Stored records:
□ □ □ □ □ □ □
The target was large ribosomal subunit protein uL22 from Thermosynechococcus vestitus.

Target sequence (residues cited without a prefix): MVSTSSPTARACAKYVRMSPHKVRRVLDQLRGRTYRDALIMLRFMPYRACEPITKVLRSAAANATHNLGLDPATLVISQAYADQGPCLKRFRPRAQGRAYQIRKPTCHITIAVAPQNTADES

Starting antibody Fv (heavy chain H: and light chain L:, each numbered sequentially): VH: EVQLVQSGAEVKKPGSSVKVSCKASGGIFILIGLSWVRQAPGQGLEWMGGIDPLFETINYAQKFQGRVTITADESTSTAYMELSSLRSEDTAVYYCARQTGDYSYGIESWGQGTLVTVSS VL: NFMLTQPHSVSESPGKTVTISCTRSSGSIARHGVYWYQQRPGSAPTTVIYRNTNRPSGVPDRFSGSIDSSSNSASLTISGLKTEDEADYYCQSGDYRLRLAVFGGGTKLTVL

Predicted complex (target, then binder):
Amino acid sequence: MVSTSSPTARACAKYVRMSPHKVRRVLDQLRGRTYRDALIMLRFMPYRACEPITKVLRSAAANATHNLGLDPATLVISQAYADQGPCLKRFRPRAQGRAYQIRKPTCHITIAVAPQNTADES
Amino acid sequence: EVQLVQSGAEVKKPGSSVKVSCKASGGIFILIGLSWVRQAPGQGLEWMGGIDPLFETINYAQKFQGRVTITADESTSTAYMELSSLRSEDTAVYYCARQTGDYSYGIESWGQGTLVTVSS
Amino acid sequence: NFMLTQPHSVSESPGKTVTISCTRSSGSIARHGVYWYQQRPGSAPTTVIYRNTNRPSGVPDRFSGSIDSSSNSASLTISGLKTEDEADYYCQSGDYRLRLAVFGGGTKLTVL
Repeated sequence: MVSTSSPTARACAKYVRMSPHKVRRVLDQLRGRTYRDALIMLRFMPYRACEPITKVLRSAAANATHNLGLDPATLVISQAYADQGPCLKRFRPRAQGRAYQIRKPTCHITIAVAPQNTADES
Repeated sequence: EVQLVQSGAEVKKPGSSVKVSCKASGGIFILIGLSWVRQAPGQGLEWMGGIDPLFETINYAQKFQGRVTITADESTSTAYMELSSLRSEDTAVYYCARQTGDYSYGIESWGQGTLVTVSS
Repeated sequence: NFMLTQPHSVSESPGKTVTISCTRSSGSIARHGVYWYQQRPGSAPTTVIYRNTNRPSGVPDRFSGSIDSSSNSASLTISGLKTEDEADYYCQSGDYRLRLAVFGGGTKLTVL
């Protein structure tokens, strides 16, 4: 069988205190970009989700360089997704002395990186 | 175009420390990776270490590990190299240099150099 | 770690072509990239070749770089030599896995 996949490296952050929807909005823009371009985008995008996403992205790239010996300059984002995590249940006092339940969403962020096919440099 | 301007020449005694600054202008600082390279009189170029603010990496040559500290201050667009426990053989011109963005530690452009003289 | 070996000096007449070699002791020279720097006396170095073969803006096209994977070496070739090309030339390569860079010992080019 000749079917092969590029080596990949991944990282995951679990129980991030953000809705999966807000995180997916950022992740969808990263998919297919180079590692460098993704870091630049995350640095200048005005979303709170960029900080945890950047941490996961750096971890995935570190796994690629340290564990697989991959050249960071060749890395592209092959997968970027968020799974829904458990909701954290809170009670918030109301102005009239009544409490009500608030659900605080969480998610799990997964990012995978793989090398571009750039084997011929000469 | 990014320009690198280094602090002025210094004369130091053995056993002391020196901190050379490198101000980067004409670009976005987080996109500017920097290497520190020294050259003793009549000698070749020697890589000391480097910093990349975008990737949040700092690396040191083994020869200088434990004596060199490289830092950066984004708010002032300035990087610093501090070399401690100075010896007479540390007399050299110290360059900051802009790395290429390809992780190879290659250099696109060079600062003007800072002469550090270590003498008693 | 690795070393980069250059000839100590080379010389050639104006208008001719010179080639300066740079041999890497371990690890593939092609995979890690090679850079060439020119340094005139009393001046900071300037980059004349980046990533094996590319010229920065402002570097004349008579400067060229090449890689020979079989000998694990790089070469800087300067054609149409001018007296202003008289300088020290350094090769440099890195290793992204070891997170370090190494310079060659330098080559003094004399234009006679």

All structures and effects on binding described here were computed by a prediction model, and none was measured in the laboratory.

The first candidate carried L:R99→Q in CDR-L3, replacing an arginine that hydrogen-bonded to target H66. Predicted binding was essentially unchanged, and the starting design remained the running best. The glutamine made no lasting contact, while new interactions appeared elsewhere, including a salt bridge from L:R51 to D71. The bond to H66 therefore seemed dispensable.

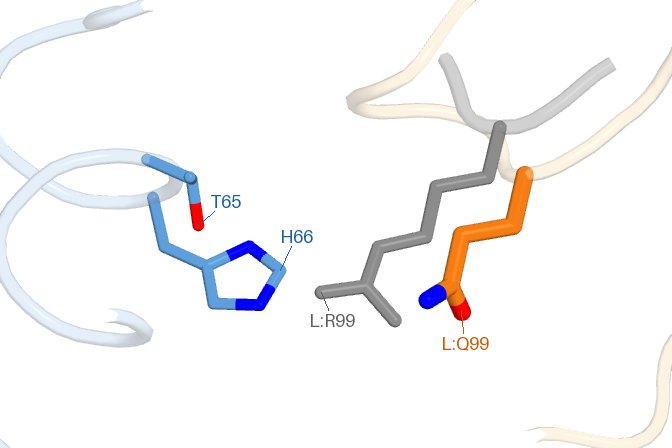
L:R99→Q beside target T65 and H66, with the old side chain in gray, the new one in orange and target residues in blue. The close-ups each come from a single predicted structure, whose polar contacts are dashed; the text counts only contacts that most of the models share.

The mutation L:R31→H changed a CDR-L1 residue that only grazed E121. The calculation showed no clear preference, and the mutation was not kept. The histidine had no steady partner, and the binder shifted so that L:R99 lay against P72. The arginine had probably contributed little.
□ □ □ □ □ □ □
#### [Task description]
Retype only this portion of the data above: the line containing "All structures and", the line containing "The first candidate", and all lines between them, exactly.

#### [Output of the exercise]
All structures and effects on binding described here were computed by a prediction model, and none was measured in the laboratory.

The first candidate carried L:R99→Q in CDR-L3, replacing an arginine that hydrogen-bonded to target H66. Predicted binding was essentially unchanged, and the starting design remained the running best. The glutamine made no lasting contact, while new interactions appeared elsewhere, including a salt bridge from L:R51 to D71. The bond to H66 therefore seemed dispensable.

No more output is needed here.